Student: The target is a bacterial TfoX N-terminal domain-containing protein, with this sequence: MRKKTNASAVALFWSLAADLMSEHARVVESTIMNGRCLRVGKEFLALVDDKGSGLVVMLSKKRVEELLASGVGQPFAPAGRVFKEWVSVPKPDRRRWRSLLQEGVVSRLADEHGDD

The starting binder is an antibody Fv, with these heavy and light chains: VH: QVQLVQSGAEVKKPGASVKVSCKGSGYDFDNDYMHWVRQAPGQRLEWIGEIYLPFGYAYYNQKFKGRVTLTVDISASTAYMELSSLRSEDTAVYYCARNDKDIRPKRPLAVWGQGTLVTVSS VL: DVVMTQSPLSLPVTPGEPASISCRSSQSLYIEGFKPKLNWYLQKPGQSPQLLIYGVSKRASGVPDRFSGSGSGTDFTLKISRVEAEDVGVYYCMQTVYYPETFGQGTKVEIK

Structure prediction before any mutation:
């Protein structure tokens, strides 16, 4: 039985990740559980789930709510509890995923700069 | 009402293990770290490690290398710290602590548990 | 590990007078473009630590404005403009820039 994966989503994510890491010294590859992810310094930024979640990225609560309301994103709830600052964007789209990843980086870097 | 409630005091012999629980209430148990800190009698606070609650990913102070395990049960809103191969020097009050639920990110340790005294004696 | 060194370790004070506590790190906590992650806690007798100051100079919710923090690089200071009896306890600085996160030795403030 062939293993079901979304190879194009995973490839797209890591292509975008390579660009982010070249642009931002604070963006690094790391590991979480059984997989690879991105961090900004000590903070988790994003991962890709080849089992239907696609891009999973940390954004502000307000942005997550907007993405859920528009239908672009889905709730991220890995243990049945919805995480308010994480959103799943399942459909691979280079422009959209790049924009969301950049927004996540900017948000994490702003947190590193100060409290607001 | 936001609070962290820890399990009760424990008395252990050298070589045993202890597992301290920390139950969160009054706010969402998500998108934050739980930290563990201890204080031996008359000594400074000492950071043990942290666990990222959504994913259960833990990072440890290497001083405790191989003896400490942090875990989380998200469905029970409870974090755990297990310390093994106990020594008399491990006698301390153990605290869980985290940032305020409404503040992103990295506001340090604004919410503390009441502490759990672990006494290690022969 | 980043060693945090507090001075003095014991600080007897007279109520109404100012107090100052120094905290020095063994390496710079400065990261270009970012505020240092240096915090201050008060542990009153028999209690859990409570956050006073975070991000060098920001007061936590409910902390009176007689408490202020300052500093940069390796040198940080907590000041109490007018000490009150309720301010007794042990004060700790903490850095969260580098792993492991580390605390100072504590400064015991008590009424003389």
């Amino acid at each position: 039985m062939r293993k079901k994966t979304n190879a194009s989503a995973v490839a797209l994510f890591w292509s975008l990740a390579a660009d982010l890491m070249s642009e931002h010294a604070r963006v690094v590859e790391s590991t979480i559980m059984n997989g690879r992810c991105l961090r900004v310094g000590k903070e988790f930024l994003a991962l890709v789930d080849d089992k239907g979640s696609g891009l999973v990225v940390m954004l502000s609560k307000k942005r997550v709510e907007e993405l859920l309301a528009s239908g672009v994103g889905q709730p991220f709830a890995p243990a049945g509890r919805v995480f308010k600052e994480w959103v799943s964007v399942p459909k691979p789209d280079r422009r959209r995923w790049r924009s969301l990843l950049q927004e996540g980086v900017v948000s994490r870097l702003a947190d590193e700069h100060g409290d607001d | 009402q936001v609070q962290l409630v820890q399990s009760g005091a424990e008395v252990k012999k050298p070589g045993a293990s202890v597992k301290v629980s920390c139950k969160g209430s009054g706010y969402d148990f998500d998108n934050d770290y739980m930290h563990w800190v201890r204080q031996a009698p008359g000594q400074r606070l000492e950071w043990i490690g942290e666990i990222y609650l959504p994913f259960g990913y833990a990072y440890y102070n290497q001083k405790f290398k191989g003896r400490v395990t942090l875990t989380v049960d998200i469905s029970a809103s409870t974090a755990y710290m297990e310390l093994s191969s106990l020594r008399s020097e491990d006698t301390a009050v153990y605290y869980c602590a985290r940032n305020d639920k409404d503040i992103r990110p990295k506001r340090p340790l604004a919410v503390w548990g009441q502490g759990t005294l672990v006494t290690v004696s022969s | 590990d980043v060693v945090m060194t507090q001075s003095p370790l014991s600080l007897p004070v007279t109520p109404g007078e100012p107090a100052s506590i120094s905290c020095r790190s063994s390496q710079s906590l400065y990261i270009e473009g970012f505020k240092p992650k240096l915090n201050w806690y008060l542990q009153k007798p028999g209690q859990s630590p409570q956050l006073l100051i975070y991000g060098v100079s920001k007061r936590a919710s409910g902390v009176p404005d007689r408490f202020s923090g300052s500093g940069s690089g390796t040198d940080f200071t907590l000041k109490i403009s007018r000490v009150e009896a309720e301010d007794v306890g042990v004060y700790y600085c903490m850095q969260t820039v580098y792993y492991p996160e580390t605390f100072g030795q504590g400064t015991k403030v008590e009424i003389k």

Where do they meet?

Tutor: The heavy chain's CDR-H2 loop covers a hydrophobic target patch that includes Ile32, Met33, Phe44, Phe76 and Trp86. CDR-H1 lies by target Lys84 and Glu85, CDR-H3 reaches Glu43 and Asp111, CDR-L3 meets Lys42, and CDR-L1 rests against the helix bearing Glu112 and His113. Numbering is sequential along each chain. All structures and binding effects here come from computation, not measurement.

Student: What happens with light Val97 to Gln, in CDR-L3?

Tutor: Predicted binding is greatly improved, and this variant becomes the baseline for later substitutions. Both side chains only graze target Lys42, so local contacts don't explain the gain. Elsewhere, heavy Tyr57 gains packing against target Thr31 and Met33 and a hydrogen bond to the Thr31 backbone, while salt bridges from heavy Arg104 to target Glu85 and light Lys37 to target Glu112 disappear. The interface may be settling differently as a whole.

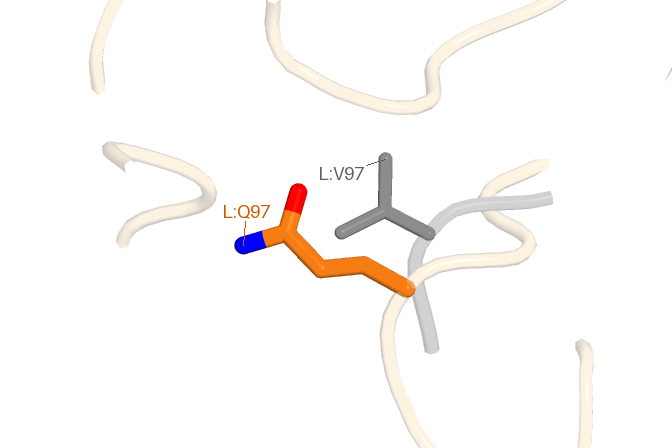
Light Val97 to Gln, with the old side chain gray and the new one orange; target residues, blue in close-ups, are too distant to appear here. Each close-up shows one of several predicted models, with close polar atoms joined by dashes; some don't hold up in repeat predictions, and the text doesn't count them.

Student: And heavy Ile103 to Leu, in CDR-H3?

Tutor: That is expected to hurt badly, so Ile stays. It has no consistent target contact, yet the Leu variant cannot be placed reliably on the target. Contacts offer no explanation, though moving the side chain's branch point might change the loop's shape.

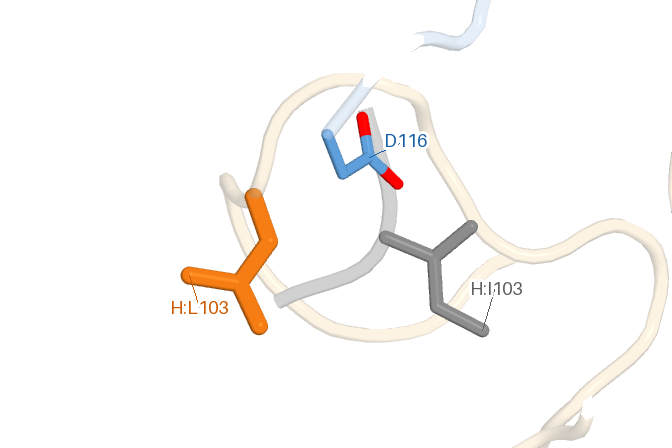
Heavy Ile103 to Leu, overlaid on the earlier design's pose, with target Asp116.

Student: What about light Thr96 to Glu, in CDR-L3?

◆ ◆ ◆ ◆ ◆

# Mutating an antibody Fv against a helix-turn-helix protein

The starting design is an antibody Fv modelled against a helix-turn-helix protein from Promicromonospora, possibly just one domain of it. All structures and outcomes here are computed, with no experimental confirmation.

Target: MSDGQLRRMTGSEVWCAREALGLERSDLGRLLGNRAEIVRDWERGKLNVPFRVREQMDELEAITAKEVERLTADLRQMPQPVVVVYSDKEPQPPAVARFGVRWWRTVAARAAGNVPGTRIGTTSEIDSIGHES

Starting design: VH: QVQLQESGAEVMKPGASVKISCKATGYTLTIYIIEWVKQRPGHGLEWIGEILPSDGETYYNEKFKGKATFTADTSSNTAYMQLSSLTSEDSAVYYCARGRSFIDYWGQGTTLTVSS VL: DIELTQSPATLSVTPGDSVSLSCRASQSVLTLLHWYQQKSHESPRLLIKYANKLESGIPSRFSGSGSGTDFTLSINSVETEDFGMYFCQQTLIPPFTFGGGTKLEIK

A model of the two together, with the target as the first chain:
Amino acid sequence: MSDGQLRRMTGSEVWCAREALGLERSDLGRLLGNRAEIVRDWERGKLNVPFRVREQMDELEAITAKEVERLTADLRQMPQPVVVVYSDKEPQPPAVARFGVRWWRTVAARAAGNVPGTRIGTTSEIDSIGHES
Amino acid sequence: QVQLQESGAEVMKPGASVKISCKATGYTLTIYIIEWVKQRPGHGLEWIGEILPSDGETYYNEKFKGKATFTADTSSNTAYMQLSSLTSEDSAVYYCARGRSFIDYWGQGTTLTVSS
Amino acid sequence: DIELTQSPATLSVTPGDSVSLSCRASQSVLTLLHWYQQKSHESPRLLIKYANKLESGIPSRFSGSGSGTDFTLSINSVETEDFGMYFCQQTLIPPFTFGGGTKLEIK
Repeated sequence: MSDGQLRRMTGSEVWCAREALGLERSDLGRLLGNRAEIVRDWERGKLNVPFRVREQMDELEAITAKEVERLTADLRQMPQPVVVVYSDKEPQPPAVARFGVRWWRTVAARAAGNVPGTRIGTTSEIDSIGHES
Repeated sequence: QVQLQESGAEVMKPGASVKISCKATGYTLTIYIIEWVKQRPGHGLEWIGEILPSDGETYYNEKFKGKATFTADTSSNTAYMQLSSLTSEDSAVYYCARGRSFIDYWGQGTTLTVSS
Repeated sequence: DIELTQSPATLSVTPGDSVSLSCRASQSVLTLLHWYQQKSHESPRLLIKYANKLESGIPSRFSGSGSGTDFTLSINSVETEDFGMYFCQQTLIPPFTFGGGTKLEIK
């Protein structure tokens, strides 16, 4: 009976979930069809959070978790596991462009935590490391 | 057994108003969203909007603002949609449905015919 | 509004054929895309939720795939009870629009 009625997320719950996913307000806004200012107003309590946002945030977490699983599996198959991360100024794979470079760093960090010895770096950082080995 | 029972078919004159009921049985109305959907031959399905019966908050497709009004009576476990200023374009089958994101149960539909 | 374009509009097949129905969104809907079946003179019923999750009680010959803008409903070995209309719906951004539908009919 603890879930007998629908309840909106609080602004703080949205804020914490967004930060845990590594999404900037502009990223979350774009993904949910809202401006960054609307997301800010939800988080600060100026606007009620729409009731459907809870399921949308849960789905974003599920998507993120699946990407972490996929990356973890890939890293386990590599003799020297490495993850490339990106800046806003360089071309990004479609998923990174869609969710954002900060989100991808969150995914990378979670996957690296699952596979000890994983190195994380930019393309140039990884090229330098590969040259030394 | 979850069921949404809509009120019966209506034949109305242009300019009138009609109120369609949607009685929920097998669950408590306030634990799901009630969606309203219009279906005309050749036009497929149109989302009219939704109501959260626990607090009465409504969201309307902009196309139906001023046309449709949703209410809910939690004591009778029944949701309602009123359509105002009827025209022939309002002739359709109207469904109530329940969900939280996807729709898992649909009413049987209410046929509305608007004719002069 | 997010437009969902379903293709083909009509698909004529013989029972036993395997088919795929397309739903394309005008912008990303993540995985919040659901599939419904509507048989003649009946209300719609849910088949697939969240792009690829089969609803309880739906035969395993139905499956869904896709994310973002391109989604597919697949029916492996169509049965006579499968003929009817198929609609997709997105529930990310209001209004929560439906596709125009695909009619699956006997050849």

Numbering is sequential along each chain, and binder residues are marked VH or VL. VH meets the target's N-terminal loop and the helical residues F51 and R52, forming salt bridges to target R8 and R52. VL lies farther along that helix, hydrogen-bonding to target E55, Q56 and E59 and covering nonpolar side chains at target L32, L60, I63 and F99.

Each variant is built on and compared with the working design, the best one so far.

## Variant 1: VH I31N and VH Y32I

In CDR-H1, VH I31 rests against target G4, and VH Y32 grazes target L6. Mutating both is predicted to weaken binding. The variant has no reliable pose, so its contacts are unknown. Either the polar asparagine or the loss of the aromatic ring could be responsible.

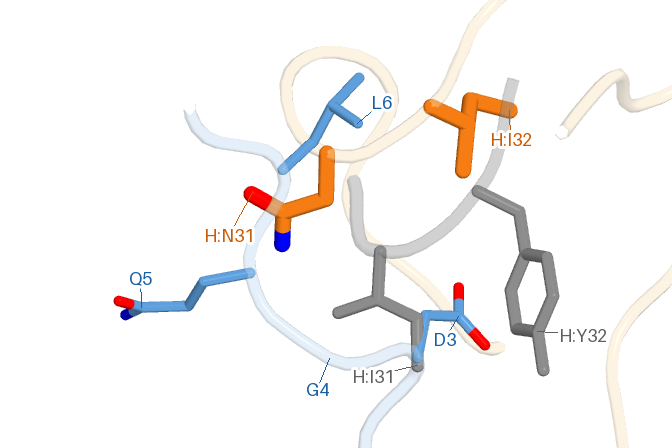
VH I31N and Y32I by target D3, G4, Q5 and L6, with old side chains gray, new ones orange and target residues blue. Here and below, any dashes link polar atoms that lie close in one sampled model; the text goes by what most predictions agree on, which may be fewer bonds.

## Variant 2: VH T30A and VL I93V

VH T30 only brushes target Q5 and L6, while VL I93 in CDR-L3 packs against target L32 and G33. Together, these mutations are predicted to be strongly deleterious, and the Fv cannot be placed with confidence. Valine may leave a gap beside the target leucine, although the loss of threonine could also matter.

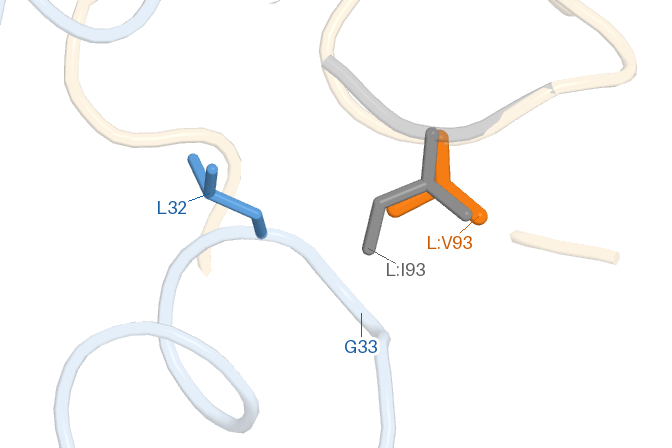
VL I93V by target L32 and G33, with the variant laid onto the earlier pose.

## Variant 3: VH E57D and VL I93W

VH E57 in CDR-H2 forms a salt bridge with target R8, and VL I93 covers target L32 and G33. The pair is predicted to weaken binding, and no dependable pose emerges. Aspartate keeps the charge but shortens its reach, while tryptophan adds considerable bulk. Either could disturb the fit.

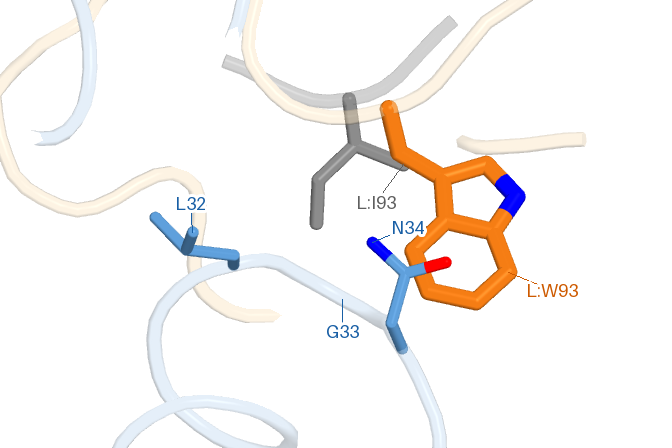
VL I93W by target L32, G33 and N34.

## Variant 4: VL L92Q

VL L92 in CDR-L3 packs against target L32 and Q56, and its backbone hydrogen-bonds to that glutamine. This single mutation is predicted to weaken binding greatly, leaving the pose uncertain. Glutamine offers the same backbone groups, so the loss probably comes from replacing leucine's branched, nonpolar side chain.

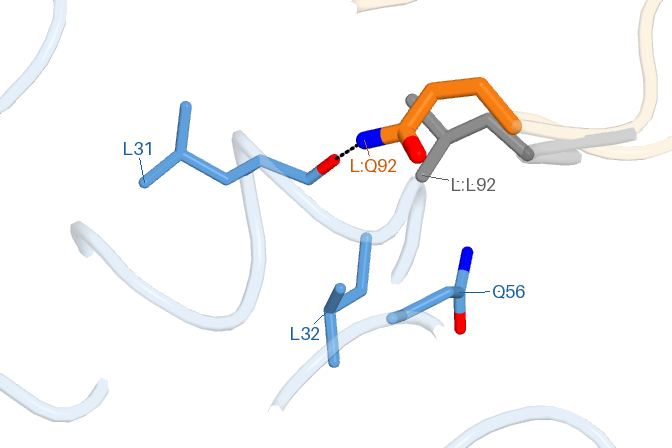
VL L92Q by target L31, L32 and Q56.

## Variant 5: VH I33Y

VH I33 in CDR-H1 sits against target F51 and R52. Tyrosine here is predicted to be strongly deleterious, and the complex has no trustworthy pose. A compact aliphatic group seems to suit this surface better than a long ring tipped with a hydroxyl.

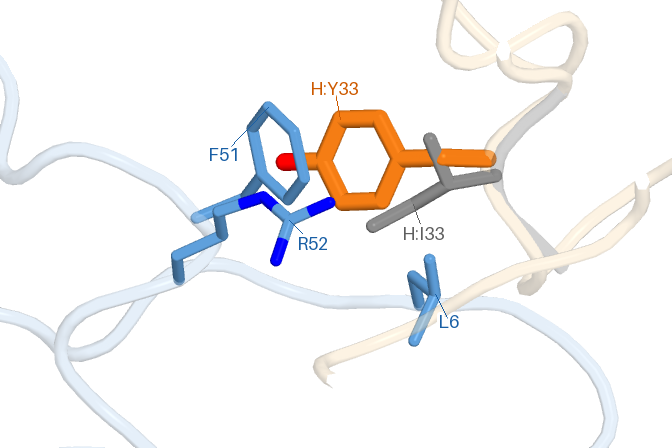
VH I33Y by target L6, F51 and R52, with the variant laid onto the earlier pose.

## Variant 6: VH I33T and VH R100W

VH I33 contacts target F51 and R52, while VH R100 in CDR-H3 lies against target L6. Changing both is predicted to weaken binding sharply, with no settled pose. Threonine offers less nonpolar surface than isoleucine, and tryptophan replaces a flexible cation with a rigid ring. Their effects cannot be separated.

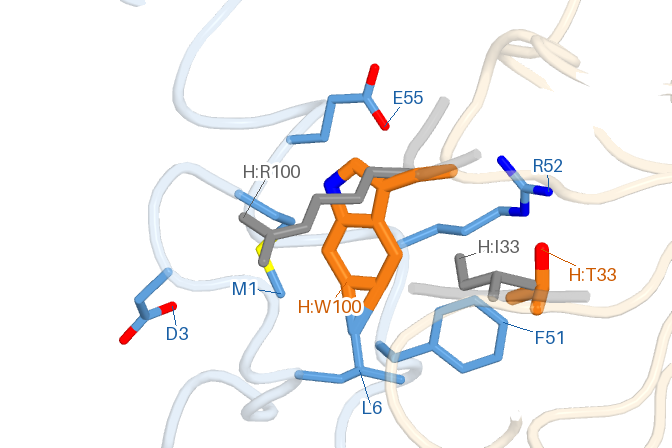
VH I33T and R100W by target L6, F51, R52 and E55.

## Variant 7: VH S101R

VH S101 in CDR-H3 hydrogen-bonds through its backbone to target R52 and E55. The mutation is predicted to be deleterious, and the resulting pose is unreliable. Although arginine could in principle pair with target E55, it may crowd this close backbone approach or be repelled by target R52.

◆ ◆ ◆ ◆ ◆

What the exercise asks = Within the data above, the span starting at the line containing "The starting binder" and ending at the line containing "Structure prediction before" is to be retyped exactly, with no other lines.

Solved problem =
The starting binder is an antibody Fv, with these heavy and light chains: VH: QVQLVQSGAEVKKPGASVKVSCKGSGYDFDNDYMHWVRQAPGQRLEWIGEIYLPFGYAYYNQKFKGRVTLTVDISASTAYMELSSLRSEDTAVYYCARNDKDIRPKRPLAVWGQGTLVTVSS VL: DVVMTQSPLSLPVTPGEPASISCRSSQSLYIEGFKPKLNWYLQKPGQSPQLLIYGVSKRASGVPDRFSGSGSGTDFTLKISRVEAEDVGVYYCMQTVYYPETFGQGTKVEIK

Structure prediction before any mutation:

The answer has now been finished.